Она стояла под елкой — высокой, с широко раскинутыми ветвями. Снега здесь было меньше, сугроб полукругом лежал поодаль от комля, ноги чувствовали твердость близких корней.
«Надо идти», — повторила себе Лёкса, а сама стояла, прислонившись к стволу. В голове шумело, веки сами слипались от усталости. «Только не уснуть», — думала Лёкса, не замечая, что засыпает. Все пережитое за эти дни и эта дорога так измучили ее, что у нее уже не было сил сопротивляться: как только тело нашло опору, Лёкса уснула, будто провалилась в темную яму.

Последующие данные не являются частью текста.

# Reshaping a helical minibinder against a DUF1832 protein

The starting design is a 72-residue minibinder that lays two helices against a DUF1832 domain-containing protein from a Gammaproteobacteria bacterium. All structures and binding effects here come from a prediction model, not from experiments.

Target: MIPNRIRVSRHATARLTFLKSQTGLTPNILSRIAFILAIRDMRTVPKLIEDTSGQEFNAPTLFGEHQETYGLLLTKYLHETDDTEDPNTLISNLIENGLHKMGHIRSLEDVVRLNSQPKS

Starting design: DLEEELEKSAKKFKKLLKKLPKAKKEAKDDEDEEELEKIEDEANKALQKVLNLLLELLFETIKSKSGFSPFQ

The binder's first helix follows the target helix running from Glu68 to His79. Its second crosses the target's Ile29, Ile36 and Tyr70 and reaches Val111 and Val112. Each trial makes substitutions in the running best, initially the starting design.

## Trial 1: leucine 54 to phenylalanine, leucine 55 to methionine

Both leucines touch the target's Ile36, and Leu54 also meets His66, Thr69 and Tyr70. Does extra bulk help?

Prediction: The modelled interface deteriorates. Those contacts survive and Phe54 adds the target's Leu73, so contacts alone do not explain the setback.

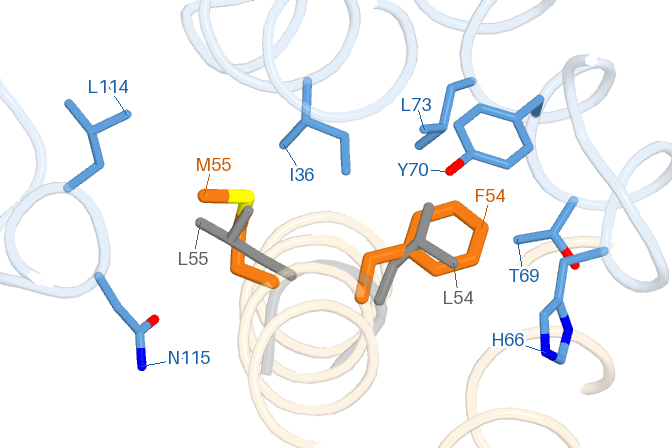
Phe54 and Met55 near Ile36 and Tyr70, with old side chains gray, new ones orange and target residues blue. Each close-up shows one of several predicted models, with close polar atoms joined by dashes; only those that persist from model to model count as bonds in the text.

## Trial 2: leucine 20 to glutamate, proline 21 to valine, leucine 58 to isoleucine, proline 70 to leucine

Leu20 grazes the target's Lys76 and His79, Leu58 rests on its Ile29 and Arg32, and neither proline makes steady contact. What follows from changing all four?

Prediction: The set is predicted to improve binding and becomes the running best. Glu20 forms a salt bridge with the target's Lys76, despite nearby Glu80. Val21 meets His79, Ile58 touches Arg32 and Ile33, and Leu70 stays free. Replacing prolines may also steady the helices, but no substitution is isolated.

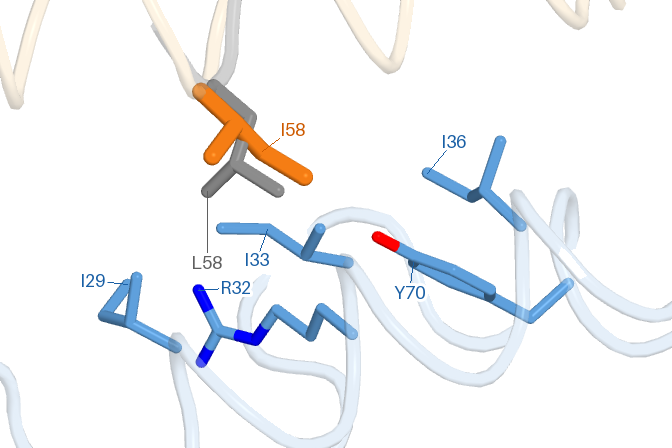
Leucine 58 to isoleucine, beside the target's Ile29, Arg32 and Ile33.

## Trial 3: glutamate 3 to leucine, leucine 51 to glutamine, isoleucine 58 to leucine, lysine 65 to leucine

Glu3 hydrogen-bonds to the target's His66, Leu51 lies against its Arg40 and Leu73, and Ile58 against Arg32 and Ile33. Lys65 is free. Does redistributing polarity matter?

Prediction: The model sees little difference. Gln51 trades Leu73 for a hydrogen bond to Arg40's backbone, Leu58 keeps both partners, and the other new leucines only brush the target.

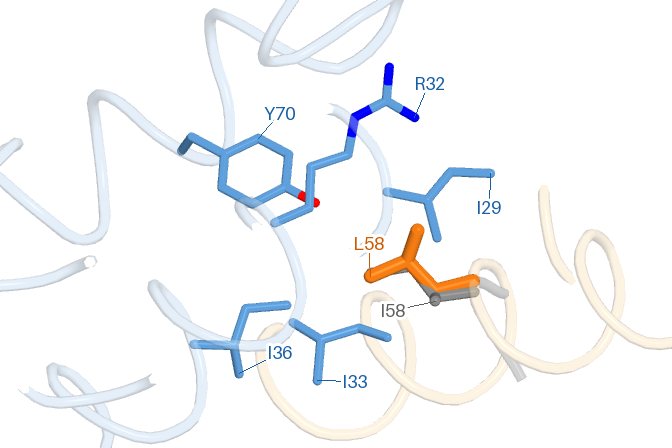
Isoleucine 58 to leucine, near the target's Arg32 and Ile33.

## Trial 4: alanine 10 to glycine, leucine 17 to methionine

Она не знала, сколько времени проспала так, стоя, но вдруг не то во сне, не то наяву ей послышался голос. Как будто кто-то голосил. И не кто-то, а ее дети. Она очнулась, прислушалась. Вокруг было тихо. Нигде ни голоса, ни звука. «Может, они ждали-ждали меня и вышли искать. А может, и сами заблудились?» — пронзила тревожная мысль.
И Лёкса снова полезла в снег и вскоре выбилась на неширокую дорогу. Вначале идти было легко, и Лёкса подумала: «Надо было давно передохнуть». Помесив снег с полкилометра, она снова почувствовала слабость. Начал болеть живот. Потом боль пошла внутрь, под грудь, и этот клубок сидел там, жег. «Только этого не хватало, — подумала Лёкса. — Только не хватало мне заболеть…»
Теперь она шла березняком. Показалось, будто где-то залаяли собаки. Вроде слева. Она остановилась. Нет, ничего не слышно. Снова двинулась дальше. Живот не переставал болеть. «Видимо, от голода», — решила она, но сама упрямо двигалась вперед. Она уже ничего не боялась, ни о чем не думала. Уже и злости не было ни на кого. Намечала: «Дойду до той березы и передохну», но, дойдя до березы, не останавливалась, шла дальше. «Дойду вон до той… Еще до той…»
И снова ей послышался лай собаки. И снова — слева и как будто сзади. Лёкса свернула влево. Шла между кустов и деревьев, уговаривая саму себя: «За этими березами должна быть деревня…» Однако за березами стояли другие березы, как копны сена, возвышались кусты. «Ну, за теми…» — снова шептала Лёкса, но и за «теми» кустами стояли другие… У Лёксы дрожало все: и руки, и ноги, и саму ее всю трясло. «Ну, за этими елочками…» Зацепилась за какой-то сук и полетела — руками и лицом в снег. Долго лежала, чувствуя на щеках приятный холод. Поднялась, прошла немного, прислонилась к стволу березы, сомкнула веки, потихоньку начала съезжать вниз, пока совсем не села. Так хорошо было сидеть!